This is a fact that I really vigorously resisted for a lot of my career, because I'm really proud of being an infrastructure engineer and an ops person. I know just how much depth and how much art there is to running systems well. Maybe it took me starting my own company to realize. You might be great at it. It may even be a competitive differentiator for you that you can do it really well, but it's still a cost center, which means you still want as little of it as possible. Having a team that is skilled at minimizing that is an incredible asset. There are lots of reasons. The cost of hiring engineers is way more expensive than the cost of paying for software, in general. The only reason that really matters is that, in business, you win when you focus. You almost never lose for lack of resources. You almost never lose for the mistakes you make. You very often lose because you did not take the resources you have, and focus it nearly enough on something that will let you win. Software is great at distracting you. Focus is really important. Within your platform org, you may have a platform team which composes infrastructure, the product, unlike our platform where it looks a little bit like this. It's got everything from deep subsystem teams. We accidentally had to write a database. That lives in platform for us. Never ever write a database. Tell this to your children and your children's children. Ours lives under platform. Frontend developer experience. I think it's interesting how much we talk about platform. We're really mostly talking about backend platform-y stuff. The pure platform teams are the ones that we're talking about here.

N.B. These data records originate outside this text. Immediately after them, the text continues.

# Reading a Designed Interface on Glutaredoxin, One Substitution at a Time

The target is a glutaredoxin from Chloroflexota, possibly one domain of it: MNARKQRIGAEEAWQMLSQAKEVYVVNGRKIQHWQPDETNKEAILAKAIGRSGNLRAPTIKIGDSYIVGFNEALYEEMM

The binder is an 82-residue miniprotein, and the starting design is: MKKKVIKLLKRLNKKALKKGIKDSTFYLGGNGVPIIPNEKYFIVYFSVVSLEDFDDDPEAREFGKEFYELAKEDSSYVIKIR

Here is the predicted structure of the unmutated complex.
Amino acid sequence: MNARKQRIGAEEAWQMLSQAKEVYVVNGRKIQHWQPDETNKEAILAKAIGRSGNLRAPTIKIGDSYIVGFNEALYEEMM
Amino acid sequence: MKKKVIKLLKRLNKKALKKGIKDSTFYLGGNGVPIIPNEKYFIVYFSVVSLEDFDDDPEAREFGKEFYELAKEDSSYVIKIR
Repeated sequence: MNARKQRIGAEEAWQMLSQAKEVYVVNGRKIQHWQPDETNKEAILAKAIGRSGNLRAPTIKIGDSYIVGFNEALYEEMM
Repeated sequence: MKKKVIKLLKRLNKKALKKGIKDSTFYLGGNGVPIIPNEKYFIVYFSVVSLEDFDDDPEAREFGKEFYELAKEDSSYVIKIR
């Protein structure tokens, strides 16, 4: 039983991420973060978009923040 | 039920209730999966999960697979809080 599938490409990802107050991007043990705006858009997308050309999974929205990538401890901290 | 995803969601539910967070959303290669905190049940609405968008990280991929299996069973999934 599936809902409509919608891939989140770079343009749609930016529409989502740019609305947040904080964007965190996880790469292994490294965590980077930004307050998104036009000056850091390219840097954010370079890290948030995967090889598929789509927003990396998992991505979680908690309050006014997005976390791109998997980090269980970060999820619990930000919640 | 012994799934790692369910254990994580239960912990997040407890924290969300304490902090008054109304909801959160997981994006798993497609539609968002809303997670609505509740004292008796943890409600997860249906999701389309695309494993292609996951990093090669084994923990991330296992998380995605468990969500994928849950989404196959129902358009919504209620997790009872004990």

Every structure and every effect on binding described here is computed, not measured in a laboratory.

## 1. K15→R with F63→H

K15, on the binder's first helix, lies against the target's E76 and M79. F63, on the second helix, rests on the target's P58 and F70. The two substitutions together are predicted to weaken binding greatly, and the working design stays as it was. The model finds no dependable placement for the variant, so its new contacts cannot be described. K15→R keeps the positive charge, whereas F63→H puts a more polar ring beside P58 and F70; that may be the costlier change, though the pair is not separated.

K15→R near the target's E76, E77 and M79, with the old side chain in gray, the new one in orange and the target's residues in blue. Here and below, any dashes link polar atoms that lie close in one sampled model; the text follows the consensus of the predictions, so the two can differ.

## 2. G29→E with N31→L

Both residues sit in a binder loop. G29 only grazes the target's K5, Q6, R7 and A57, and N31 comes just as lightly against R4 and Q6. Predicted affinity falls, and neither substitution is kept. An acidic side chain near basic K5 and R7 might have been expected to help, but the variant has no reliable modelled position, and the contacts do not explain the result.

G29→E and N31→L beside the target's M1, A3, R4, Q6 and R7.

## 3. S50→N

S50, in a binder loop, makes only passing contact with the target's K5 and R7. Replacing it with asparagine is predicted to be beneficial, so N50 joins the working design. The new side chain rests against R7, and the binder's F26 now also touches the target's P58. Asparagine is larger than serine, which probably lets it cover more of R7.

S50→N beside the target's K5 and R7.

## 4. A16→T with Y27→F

What I wanted to do is just talk about some of the traps and perils and pitfalls of trying to run one of these platform teams. The number one pitfall is running too much software. Doing less is way harder than doing more. There are all these archetypes of engineers, but the archetype that I think is really successful on platform teams is the one that don't necessarily generate a lot of code. They might spend a couple of weeks researching something and ultimately come out with five lines that save the company a million dollars. It's very high leverage. Another aspect of this is just, naturally you leverage vendors as much as possible. Platform engineering in general is such a high leverage place to sit. You are wielding so many resources. This is probably very obvious to everyone, but I was thinking about this the other day, just the way that, if you're in a platform team, and you're choosing between all these vendors or whatever, you're paying tens of thousands of dollars to wield their tens of millions of dollars of engineering expertise. That's a lot of power.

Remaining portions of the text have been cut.